Records from a dataset:
Content starts

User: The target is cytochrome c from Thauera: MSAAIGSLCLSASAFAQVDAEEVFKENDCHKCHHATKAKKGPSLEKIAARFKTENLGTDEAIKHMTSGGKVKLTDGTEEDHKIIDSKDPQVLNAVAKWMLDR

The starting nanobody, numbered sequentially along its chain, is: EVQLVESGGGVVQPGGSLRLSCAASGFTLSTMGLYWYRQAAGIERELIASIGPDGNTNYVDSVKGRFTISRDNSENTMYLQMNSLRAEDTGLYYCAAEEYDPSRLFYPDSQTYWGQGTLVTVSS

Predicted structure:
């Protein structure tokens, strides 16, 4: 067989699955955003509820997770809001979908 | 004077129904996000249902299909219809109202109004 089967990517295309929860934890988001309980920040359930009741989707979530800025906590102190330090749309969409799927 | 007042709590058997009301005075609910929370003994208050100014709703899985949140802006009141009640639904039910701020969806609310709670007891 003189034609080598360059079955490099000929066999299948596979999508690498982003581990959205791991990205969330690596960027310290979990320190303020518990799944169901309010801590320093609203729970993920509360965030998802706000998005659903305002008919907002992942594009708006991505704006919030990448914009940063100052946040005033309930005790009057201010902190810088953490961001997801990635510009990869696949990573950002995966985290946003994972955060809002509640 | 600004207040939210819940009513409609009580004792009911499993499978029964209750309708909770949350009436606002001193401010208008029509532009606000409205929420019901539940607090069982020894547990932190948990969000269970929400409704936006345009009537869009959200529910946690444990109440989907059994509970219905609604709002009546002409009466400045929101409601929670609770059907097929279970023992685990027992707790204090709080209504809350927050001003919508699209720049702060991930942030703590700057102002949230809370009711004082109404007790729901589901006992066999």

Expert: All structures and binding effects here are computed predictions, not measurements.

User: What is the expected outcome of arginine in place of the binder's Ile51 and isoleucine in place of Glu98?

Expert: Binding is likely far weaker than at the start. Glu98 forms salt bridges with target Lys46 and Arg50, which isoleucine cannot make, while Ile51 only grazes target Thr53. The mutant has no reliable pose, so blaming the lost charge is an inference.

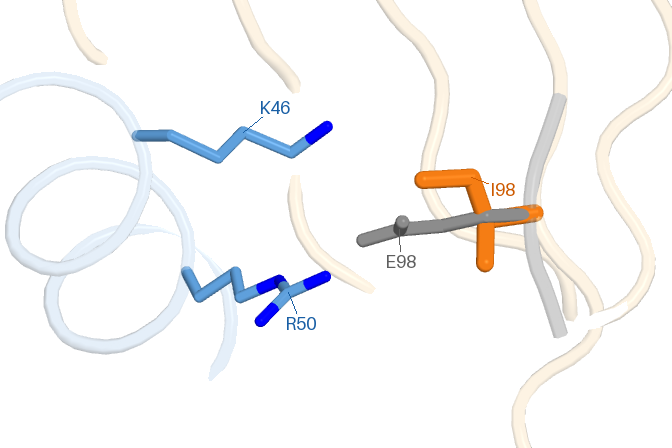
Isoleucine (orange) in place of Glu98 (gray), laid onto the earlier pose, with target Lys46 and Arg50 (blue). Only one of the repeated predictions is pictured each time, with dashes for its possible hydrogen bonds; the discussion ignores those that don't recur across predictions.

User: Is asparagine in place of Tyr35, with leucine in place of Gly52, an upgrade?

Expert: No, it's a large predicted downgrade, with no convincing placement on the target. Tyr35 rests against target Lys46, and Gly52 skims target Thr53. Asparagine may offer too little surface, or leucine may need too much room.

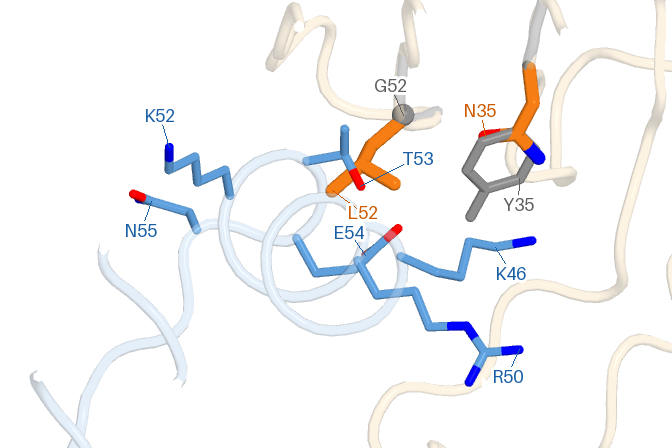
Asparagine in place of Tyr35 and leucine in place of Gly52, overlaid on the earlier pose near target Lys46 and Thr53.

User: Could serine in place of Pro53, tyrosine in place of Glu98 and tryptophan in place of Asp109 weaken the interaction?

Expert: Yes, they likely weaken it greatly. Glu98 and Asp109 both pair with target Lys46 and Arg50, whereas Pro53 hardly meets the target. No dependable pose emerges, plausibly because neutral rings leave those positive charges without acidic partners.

Content ends

Task instructions | Without including any pictures, output all the entries above exactly.

Finished task |
User: The target is cytochrome c from Thauera: MSAAIGSLCLSASAFAQVDAEEVFKENDCHKCHHATKAKKGPSLEKIAARFKTENLGTDEAIKHMTSGGKVKLTDGTEEDHKIIDSKDPQVLNAVAKWMLDR

The starting nanobody, numbered sequentially along its chain, is: EVQLVESGGGVVQPGGSLRLSCAASGFTLSTMGLYWYRQAAGIERELIASIGPDGNTNYVDSVKGRFTISRDNSENTMYLQMNSLRAEDTGLYYCAAEEYDPSRLFYPDSQTYWGQGTLVTVSS

Predicted structure:
């Protein structure tokens, strides 16, 4: 067989699955955003509820997770809001979908 | 004077129904996000249902299909219809109202109004 089967990517295309929860934890988001309980920040359930009741989707979530800025906590102190330090749309969409799927 | 007042709590058997009301005075609910929370003994208050100014709703899985949140802006009141009640639904039910701020969806609310709670007891 003189034609080598360059079955490099000929066999299948596979999508690498982003581990959205791991990205969330690596960027310290979990320190303020518990799944169901309010801590320093609203729970993920509360965030998802706000998005659903305002008919907002992942594009708006991505704006919030990448914009940063100052946040005033309930005790009057201010902190810088953490961001997801990635510009990869696949990573950002995966985290946003994972955060809002509640 | 600004207040939210819940009513409609009580004792009911499993499978029964209750309708909770949350009436606002001193401010208008029509532009606000409205929420019901539940607090069982020894547990932190948990969000269970929400409704936006345009009537869009959200529910946690444990109440989907059994509970219905609604709002009546002409009466400045929101409601929670609770059907097929279970023992685990027992707790204090709080209504809350927050001003919508699209720049702060991930942030703590700057102002949230809370009711004082109404007790729901589901006992066999």

Expert: All structures and binding effects here are computed predictions, not measurements.

User: What is the expected outcome of arginine in place of the binder's Ile51 and isoleucine in place of Glu98?

Expert: Binding is likely far weaker than at the start. Glu98 forms salt bridges with target Lys46 and Arg50, which isoleucine cannot make, while Ile51 only grazes target Thr53. The mutant has no reliable pose, so blaming the lost charge is an inference.

Isoleucine (orange) in place of Glu98 (gray), laid onto the earlier pose, with target Lys46 and Arg50 (blue). Only one of the repeated predictions is pictured each time, with dashes for its possible hydrogen bonds; the discussion ignores those that don't recur across predictions.

User: Is asparagine in place of Tyr35, with leucine in place of Gly52, an upgrade?

Expert: No, it's a large predicted downgrade, with no convincing placement on the target. Tyr35 rests against target Lys46, and Gly52 skims target Thr53. Asparagine may offer too little surface, or leucine may need too much room.

Asparagine in place of Tyr35 and leucine in place of Gly52, overlaid on the earlier pose near target Lys46 and Thr53.

User: Could serine in place of Pro53, tyrosine in place of Glu98 and tryptophan in place of Asp109 weaken the interaction?

Expert: Yes, they likely weaken it greatly. Glu98 and Asp109 both pair with target Lys46 and Arg50, whereas Pro53 hardly meets the target. No dependable pose emerges, plausibly because neutral rings leave those positive charges without acidic partners.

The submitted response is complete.